Job description
Join our rapidly growing analytics team as a Senior Statistician in San Francisco. You will design and execute rigorous statistical analyses that drive strategic decisions across product, marketing, and operations. This role combines methodological depth with practical application, offering a platform to influence high-impact initiatives.
At Pinnacle Analytics Group, we value rigorous experimentation, transparent code, and cross-functional collaboration. You will own end-to-end analyses—from study design and data wrangling to model development and results communication.
What you’ll do includes building statistical models, performing hypothesis testing, conducting causal inference, and mentoring junior analysts. You’ll partner with data engineers to ensure data quality and reproducibility, and translate complex findings into actionable insights for stakeholders.
We offer a competitive salary, comprehensive benefits, equity, and a culture that values curiosity, integrity, and impact. This is a hybrid role with in-office collaboration in San Francisco.
Responsibility
- Lead design and analysis of experiments, observational studies, and quasi-experimental designs.
- Develop and validate statistical models to support product, marketing, and operational decisions.

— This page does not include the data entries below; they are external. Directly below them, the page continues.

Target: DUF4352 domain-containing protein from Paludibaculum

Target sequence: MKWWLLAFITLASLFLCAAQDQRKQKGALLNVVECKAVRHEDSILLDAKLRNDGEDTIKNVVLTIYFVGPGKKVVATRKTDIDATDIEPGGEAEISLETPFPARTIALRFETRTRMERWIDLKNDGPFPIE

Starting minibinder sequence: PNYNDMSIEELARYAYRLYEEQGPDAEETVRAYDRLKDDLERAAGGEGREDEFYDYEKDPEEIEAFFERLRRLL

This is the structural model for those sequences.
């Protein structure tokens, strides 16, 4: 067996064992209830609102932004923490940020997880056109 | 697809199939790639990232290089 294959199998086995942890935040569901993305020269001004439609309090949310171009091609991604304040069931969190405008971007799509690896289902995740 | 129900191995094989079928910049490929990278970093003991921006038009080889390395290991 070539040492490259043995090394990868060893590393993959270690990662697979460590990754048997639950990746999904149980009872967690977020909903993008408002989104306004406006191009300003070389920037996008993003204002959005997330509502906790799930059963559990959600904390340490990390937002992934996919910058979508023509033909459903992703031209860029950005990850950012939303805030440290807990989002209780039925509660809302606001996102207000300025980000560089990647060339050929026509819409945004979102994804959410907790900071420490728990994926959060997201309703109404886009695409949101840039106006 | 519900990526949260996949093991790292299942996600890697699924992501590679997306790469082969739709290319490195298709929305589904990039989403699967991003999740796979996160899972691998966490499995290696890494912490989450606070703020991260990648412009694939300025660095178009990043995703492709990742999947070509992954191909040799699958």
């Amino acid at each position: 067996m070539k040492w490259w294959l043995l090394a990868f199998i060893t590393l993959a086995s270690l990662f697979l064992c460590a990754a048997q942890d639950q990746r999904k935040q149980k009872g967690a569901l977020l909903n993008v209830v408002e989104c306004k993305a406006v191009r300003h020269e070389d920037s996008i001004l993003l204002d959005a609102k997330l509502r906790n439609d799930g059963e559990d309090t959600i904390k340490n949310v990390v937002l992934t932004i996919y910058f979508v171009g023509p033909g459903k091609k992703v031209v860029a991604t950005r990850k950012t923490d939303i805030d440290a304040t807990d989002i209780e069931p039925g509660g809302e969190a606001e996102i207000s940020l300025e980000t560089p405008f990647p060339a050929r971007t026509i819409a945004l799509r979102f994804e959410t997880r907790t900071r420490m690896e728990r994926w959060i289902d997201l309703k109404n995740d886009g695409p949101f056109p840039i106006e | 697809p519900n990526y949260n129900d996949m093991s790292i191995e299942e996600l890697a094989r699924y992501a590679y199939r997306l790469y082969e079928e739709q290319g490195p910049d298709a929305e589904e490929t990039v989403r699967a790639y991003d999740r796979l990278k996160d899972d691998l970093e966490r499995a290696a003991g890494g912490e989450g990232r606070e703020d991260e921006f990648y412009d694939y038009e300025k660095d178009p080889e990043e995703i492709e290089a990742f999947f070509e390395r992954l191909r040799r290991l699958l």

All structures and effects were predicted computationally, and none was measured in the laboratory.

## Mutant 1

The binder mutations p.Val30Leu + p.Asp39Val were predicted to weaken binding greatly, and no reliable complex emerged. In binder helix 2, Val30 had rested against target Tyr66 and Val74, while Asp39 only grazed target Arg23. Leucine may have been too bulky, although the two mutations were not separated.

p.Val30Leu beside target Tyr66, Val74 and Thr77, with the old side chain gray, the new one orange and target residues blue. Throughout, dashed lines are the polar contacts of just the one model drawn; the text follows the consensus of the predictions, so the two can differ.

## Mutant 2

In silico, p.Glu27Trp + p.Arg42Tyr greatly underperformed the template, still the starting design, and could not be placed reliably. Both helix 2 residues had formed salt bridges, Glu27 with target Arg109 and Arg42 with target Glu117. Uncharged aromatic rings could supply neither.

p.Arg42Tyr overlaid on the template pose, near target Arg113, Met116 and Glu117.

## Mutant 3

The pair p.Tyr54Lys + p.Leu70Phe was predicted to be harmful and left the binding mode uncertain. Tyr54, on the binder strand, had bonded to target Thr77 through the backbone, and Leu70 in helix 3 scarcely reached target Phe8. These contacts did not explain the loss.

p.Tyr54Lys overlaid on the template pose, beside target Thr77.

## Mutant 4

- Collaborate with data engineers to ensure clean data pipelines, reproducible analyses, and robust monitoring.
- Interpret results, create data visualizations, and communicate findings to non-technical stakeholders.
- Mentor junior statisticians and analysts; review code and ensure best practices in statistics and reproducibility.

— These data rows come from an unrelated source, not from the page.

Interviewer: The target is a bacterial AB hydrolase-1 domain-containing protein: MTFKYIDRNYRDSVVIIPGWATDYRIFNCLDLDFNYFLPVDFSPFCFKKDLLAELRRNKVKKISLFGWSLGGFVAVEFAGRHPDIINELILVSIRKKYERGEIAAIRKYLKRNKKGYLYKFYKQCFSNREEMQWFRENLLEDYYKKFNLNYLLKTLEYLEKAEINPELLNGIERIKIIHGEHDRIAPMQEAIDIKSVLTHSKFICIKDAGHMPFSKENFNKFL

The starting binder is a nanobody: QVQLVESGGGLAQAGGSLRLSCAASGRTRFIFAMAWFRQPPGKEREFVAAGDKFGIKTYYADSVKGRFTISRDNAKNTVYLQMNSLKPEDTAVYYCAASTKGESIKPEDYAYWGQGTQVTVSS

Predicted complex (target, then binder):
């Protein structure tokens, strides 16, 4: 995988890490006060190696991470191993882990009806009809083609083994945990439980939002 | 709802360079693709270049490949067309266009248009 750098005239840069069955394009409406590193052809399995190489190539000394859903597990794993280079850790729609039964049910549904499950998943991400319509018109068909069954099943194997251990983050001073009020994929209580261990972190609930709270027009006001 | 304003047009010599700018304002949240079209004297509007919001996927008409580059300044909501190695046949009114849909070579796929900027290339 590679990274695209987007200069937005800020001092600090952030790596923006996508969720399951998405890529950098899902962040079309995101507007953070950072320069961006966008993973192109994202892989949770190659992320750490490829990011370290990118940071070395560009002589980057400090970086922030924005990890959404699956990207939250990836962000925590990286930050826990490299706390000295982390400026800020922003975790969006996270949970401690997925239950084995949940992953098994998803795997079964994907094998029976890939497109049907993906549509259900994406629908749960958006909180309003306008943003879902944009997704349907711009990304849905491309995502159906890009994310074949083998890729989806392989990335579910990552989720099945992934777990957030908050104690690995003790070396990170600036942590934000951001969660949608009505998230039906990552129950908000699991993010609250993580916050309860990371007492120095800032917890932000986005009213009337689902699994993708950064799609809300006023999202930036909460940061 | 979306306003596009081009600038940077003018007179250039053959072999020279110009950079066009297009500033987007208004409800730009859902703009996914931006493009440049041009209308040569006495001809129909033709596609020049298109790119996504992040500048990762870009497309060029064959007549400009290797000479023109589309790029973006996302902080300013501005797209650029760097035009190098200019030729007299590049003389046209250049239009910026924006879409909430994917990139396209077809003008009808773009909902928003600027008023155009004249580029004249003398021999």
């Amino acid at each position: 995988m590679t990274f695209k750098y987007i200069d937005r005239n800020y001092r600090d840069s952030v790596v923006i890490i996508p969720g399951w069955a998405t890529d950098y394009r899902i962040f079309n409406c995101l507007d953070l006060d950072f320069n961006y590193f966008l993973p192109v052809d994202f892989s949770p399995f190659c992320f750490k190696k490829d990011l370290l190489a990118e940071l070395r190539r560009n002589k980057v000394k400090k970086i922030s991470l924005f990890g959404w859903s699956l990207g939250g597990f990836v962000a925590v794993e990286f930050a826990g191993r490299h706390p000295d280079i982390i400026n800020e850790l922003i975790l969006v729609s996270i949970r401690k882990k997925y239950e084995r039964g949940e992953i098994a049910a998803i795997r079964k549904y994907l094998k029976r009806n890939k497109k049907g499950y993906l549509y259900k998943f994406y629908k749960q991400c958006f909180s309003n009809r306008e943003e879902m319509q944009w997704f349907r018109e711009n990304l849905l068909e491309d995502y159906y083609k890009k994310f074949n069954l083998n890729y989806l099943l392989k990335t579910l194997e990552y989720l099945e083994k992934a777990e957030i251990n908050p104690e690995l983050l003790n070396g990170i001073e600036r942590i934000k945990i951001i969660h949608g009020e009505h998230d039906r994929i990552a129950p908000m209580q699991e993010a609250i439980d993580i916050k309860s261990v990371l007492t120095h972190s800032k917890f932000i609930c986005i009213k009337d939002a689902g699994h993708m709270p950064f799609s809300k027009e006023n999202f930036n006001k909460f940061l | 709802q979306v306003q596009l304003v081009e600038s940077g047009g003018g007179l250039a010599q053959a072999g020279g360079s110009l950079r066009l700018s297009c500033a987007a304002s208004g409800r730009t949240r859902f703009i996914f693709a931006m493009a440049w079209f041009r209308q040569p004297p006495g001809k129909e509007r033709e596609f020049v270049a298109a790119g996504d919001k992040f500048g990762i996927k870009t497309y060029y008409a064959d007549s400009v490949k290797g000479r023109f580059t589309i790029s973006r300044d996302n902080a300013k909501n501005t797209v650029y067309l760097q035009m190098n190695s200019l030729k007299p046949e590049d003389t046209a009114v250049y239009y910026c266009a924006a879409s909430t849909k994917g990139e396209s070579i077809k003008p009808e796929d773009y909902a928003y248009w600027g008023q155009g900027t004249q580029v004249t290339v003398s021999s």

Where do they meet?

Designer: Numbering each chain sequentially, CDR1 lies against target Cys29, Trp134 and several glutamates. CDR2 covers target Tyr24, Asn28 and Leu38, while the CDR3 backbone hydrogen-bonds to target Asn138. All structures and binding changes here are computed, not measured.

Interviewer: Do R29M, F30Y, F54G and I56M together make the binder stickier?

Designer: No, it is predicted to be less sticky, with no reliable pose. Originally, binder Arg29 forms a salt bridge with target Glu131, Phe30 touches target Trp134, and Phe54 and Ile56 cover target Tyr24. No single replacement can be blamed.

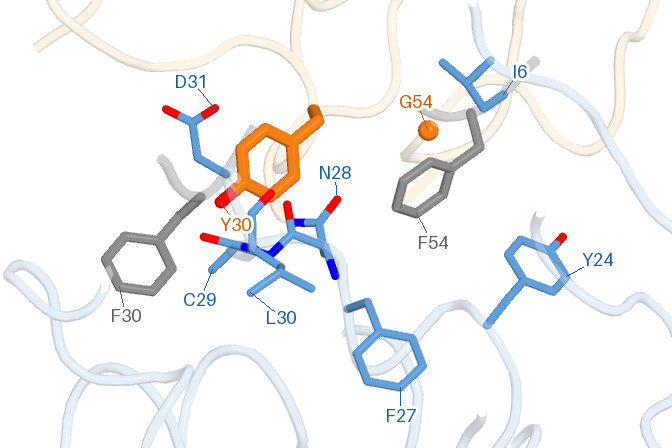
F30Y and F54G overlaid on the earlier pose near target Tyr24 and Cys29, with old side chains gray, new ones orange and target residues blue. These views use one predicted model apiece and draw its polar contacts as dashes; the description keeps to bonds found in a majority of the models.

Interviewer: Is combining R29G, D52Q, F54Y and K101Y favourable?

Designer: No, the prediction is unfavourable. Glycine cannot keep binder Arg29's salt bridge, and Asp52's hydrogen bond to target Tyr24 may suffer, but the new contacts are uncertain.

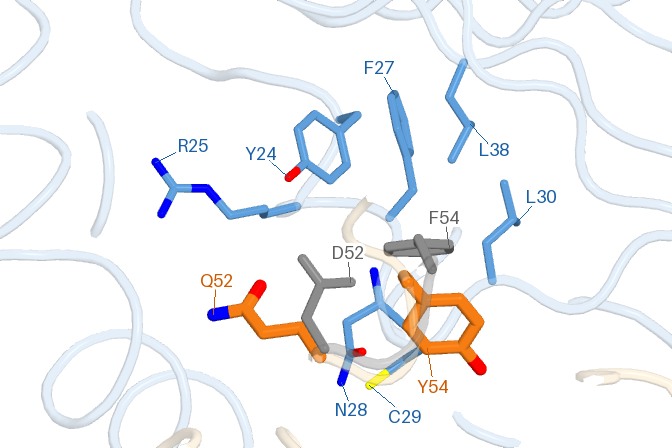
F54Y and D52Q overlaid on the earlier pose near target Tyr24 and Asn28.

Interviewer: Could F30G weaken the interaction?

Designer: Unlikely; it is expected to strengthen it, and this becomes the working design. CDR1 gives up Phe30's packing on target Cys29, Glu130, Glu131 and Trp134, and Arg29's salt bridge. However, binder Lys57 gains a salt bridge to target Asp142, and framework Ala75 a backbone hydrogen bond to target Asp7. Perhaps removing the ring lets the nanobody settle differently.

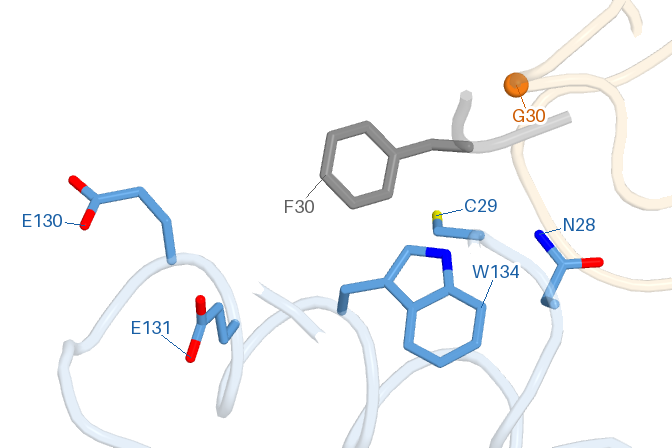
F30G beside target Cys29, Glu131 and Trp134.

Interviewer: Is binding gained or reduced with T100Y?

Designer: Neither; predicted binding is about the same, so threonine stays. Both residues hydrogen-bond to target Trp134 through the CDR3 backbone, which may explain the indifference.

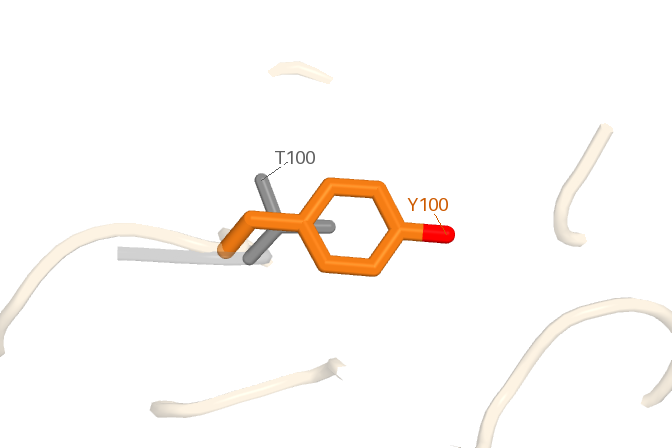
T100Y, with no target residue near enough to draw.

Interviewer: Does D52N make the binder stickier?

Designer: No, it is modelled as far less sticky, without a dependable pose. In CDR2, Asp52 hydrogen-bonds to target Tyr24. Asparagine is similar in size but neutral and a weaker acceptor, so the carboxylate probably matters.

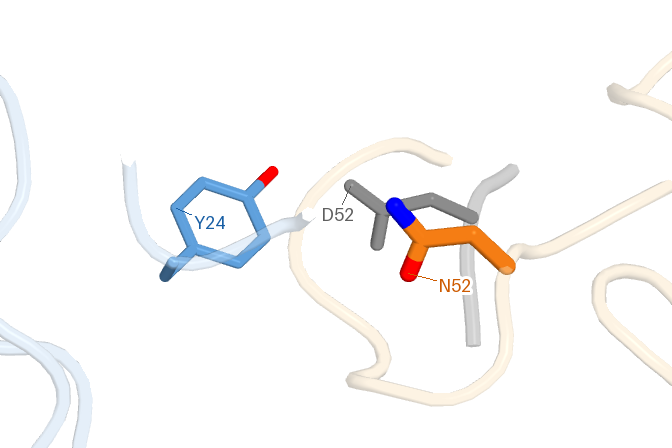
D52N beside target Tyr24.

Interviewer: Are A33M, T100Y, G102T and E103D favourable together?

- Define and evaluate key metrics, perform power analysis, and manage multiple analyses end-to-end.
- Stay current with statistical methodologies and contribute to the evolution of our analytics toolkit.
- Assist in translating business questions into rigorous statistical analyses and actionable recommendations.
Qualification
- MS or PhD in Statistics, Biostatistics, Mathematics, or a closely related field.
- 5+ years of applied statistics, data science, or analytics experience in industry.
- Proficiency in R and Python; strong SQL querying skills; experience with data manipulation and modeling packages.
- Strong knowledge of experimental design, hypothesis testing, causal inference, and Bayesian methods is a plus.
- Experience building predictive models, risk scoring, or segmentation analyses; familiarity with ML techniques.
- Excellent communication skills with ability to explain complex concepts to non-technical audiences; demonstrated leadership or mentorship.
- Strong problem-solving, critical thinking, and attention to detail; ability to manage multiple priorities.
- Experience with data visualization tools (Tableau, Power BI) and version control (Git).